◆ Exercise materials
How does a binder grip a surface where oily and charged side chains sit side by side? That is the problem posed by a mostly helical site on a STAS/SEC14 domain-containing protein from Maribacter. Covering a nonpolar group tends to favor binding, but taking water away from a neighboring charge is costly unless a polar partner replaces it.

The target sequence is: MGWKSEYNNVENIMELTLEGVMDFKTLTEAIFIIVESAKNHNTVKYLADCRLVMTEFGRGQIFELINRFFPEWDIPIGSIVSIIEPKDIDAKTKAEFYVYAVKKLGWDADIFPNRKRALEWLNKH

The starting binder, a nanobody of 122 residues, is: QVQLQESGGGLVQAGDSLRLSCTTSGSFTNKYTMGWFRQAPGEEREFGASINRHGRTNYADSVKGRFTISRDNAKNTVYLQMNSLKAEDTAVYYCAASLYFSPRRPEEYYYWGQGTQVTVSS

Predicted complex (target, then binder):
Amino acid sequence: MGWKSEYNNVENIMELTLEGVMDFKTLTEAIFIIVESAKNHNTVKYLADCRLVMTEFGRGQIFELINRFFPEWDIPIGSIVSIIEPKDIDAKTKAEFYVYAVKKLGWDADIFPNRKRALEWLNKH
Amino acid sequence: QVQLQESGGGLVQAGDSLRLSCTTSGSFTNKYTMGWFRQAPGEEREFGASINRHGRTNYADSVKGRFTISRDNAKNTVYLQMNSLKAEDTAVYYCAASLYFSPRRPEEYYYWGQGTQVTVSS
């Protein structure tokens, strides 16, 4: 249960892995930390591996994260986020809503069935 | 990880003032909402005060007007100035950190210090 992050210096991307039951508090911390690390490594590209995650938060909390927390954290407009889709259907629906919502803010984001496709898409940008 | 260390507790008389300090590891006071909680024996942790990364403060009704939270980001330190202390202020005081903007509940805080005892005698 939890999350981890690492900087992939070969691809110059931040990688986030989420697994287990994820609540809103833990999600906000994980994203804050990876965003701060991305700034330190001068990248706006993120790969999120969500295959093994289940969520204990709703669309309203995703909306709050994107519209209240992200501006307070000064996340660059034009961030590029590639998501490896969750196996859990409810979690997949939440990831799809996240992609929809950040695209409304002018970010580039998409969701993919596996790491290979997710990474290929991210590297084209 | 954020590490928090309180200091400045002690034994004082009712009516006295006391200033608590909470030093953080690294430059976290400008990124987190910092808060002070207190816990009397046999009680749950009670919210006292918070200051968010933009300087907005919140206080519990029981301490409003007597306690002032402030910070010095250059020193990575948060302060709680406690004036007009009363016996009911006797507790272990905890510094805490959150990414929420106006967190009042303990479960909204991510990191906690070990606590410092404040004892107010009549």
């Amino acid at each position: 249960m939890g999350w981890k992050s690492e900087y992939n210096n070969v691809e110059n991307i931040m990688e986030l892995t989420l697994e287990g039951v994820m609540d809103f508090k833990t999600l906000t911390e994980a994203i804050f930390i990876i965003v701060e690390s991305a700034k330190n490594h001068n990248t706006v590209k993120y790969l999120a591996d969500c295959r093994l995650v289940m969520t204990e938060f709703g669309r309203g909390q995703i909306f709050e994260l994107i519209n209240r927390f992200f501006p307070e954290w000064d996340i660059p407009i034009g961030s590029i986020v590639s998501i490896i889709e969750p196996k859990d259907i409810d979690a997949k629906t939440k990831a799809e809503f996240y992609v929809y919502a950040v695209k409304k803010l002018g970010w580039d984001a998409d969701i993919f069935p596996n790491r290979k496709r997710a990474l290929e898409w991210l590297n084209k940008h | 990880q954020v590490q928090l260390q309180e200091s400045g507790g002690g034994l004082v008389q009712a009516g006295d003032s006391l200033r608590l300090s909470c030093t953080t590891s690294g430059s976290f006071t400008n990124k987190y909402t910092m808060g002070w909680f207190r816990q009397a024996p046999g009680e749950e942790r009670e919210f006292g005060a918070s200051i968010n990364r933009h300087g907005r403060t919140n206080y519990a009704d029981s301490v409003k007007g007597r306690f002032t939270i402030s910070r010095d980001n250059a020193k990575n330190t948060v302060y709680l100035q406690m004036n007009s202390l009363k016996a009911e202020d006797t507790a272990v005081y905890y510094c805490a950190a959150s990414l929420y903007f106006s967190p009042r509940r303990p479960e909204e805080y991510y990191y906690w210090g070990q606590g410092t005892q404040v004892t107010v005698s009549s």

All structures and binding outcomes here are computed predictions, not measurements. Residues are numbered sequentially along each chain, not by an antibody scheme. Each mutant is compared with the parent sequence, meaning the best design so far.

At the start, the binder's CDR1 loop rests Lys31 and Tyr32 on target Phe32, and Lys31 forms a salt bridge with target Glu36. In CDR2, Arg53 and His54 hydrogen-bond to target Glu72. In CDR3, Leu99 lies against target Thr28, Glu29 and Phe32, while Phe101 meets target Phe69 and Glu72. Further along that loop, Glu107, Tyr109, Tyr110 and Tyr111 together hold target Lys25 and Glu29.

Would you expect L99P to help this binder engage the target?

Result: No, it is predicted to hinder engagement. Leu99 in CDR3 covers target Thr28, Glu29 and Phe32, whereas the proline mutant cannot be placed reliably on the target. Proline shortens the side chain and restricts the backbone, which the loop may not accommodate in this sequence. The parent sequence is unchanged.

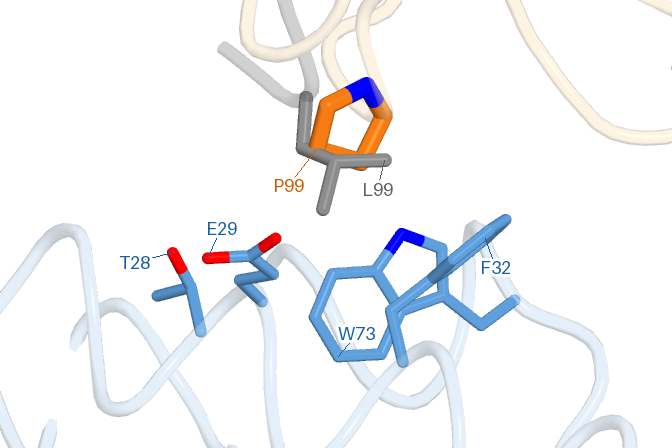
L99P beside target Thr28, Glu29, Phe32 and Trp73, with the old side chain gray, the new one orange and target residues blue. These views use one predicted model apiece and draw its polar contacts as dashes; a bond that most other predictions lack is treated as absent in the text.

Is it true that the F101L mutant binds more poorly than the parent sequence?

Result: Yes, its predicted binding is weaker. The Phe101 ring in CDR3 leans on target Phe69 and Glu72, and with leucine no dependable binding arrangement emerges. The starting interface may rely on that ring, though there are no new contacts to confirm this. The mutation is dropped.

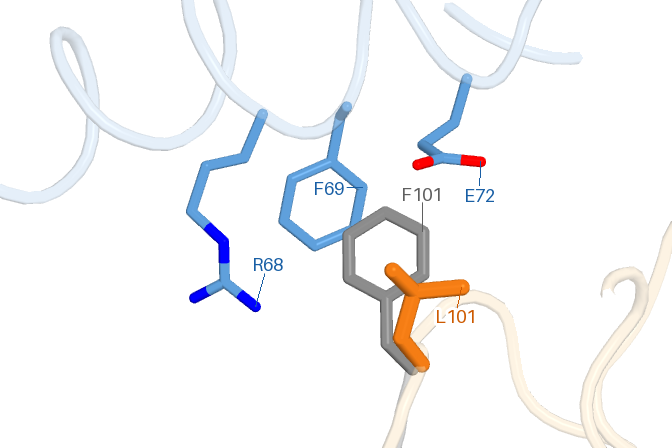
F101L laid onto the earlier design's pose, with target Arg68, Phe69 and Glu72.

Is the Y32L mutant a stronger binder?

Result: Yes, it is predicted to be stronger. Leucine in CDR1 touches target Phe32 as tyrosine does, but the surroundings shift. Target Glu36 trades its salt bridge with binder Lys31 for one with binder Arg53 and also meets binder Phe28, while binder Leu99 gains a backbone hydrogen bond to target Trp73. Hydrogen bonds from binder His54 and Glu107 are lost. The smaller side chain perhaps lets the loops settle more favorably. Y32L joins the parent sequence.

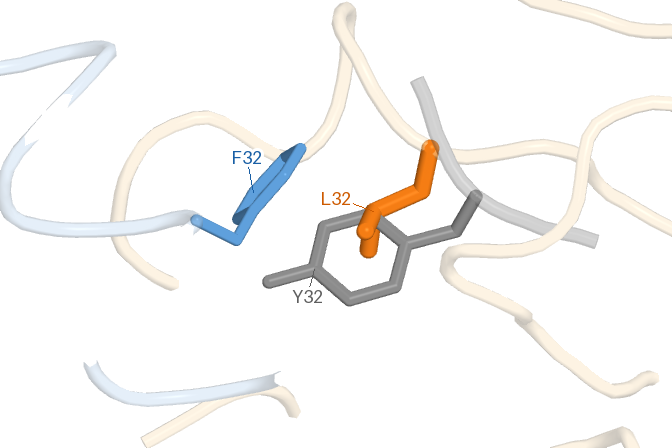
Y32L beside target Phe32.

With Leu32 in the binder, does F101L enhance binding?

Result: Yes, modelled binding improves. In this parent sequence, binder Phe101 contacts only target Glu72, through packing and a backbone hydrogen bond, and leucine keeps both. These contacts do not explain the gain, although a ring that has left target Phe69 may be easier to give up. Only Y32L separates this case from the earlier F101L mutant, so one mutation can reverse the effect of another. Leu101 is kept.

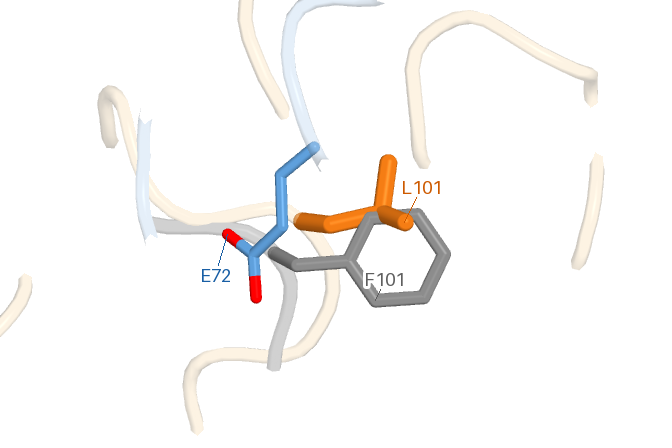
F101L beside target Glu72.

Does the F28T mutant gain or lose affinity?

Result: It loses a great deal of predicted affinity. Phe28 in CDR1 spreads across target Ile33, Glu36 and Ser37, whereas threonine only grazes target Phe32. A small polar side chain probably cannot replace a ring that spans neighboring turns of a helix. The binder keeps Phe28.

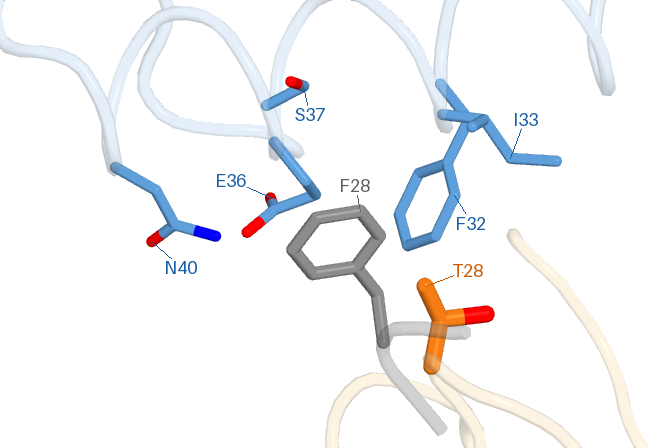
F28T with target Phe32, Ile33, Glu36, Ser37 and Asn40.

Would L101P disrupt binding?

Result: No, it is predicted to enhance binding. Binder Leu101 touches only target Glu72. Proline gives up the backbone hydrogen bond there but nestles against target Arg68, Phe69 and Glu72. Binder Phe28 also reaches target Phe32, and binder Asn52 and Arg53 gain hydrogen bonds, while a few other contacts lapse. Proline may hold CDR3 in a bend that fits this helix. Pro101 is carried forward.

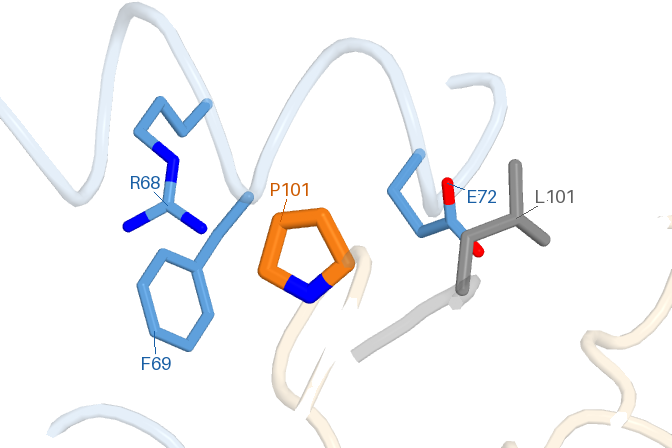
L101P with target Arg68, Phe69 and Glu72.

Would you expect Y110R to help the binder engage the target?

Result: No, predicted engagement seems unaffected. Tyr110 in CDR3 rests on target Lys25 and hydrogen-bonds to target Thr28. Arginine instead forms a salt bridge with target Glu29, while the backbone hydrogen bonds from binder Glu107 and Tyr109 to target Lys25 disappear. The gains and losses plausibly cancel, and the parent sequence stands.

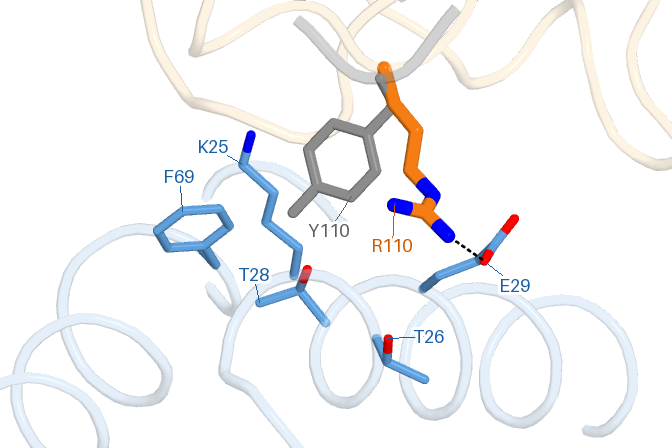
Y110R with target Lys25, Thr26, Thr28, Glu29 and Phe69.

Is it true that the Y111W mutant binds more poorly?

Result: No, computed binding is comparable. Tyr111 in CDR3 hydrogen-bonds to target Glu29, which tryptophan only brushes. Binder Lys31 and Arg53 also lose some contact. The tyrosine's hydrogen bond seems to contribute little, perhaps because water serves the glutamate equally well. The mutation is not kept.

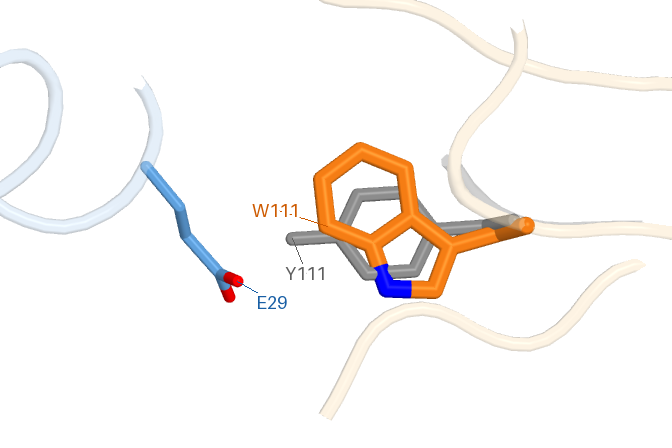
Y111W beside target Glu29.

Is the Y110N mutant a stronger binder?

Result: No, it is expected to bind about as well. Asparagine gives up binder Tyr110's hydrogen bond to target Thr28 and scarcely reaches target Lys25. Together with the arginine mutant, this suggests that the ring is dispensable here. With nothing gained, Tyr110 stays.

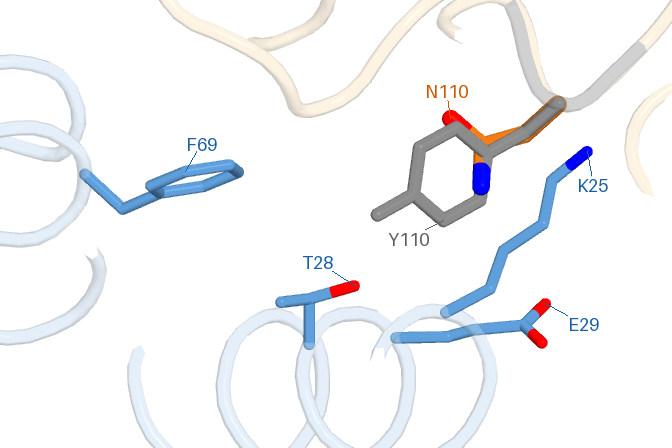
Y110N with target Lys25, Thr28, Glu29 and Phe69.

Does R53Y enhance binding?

---

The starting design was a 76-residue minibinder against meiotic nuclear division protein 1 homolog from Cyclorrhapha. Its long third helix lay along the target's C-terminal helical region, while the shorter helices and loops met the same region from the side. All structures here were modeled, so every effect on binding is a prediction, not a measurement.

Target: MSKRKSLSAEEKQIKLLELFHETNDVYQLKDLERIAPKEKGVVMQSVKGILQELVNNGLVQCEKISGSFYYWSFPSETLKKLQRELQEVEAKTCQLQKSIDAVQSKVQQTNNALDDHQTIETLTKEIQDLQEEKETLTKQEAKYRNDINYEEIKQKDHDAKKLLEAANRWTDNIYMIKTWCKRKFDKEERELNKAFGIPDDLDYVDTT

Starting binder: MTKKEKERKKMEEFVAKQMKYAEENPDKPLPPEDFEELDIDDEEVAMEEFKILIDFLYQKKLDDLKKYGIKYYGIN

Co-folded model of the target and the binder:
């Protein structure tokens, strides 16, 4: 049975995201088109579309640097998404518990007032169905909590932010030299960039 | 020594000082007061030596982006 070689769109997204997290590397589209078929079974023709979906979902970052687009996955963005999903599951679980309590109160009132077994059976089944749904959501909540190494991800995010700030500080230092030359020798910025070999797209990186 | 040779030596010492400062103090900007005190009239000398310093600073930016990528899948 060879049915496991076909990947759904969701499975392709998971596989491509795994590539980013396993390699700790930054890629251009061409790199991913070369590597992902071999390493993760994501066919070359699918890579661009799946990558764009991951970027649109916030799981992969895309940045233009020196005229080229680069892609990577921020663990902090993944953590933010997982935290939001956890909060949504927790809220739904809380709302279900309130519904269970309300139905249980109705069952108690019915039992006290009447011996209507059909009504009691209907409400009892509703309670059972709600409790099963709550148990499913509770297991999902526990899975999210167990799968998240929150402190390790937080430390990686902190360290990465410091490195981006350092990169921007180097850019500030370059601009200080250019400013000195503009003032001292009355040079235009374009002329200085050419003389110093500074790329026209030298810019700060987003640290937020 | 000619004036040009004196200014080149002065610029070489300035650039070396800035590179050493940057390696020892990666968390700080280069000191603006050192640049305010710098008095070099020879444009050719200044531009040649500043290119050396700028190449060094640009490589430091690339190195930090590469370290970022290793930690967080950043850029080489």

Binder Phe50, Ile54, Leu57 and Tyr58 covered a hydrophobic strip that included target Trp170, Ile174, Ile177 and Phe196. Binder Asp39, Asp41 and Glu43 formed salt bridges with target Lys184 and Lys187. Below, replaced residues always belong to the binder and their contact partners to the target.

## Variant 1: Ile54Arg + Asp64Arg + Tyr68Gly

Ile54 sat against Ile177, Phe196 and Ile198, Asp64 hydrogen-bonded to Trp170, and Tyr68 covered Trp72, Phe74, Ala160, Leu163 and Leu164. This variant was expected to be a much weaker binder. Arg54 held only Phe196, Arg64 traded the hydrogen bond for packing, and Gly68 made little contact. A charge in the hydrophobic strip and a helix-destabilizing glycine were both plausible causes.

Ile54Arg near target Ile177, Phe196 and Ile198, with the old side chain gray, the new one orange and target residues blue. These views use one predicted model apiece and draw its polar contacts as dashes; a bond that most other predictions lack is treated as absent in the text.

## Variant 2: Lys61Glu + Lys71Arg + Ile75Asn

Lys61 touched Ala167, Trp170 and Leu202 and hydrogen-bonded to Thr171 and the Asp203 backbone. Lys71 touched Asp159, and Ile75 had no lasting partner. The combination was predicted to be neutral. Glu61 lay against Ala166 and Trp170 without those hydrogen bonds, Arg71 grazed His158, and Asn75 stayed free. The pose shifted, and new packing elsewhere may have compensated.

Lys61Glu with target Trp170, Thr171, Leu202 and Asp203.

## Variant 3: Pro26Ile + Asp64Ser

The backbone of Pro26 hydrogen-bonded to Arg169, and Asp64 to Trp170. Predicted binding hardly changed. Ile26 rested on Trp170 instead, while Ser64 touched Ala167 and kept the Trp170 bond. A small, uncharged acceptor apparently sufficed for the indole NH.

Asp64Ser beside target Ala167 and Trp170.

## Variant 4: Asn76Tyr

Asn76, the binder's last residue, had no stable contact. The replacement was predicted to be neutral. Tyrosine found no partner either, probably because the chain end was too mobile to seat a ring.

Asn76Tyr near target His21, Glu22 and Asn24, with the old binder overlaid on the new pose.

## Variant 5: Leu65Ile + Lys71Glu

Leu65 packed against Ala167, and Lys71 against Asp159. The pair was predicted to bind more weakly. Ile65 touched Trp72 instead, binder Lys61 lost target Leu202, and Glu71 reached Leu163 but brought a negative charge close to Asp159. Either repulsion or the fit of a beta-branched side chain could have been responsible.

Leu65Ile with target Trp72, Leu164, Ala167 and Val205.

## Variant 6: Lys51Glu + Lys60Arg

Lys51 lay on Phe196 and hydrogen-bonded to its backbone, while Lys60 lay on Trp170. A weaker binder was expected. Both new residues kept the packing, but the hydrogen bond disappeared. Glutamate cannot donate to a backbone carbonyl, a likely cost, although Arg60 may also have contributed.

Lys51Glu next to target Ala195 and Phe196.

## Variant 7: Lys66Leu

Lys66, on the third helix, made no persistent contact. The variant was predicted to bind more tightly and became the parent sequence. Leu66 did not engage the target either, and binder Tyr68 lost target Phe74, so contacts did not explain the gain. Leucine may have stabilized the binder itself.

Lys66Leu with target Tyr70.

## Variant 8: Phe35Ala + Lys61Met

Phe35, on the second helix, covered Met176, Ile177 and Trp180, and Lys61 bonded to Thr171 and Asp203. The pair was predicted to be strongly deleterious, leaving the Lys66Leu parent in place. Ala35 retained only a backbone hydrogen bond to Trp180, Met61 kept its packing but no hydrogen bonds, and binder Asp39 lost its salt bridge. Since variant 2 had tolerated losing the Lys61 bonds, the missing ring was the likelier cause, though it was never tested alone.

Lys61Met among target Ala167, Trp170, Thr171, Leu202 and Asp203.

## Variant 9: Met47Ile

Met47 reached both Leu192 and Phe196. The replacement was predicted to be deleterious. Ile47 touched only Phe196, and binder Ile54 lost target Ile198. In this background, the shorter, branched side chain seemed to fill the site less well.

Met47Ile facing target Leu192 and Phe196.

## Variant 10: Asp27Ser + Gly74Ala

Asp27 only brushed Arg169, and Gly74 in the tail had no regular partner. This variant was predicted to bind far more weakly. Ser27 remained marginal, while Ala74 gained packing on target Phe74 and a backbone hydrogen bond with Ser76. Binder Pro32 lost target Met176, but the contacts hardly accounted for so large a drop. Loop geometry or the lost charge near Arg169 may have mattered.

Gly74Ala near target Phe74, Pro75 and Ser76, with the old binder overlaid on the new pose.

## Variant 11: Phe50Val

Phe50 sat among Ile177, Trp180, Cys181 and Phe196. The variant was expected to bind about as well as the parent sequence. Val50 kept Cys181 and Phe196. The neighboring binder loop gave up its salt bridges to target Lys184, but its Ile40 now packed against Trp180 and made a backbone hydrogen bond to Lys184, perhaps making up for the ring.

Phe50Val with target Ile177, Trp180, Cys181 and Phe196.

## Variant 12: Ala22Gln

◆ Task description
In the data above, find each line where the string "although" appears, then copy it.

◆ Result
Result: Yes, modelled binding improves. In this parent sequence, binder Phe101 contacts only target Glu72, through packing and a backbone hydrogen bond, and leucine keeps both. These contacts do not explain the gain, although a ring that has left target Phe69 may be easier to give up. Only Y32L separates this case from the earlier F101L mutant, so one mutation can reverse the effect of another. Leu101 is kept.
Lys51 lay on Phe196 and hydrogen-bonded to its backbone, while Lys60 lay on Trp170. A weaker binder was expected. Both new residues kept the packing, but the hydrogen bond disappeared. Glutamate cannot donate to a backbone carbonyl, a likely cost, although Arg60 may also have contributed.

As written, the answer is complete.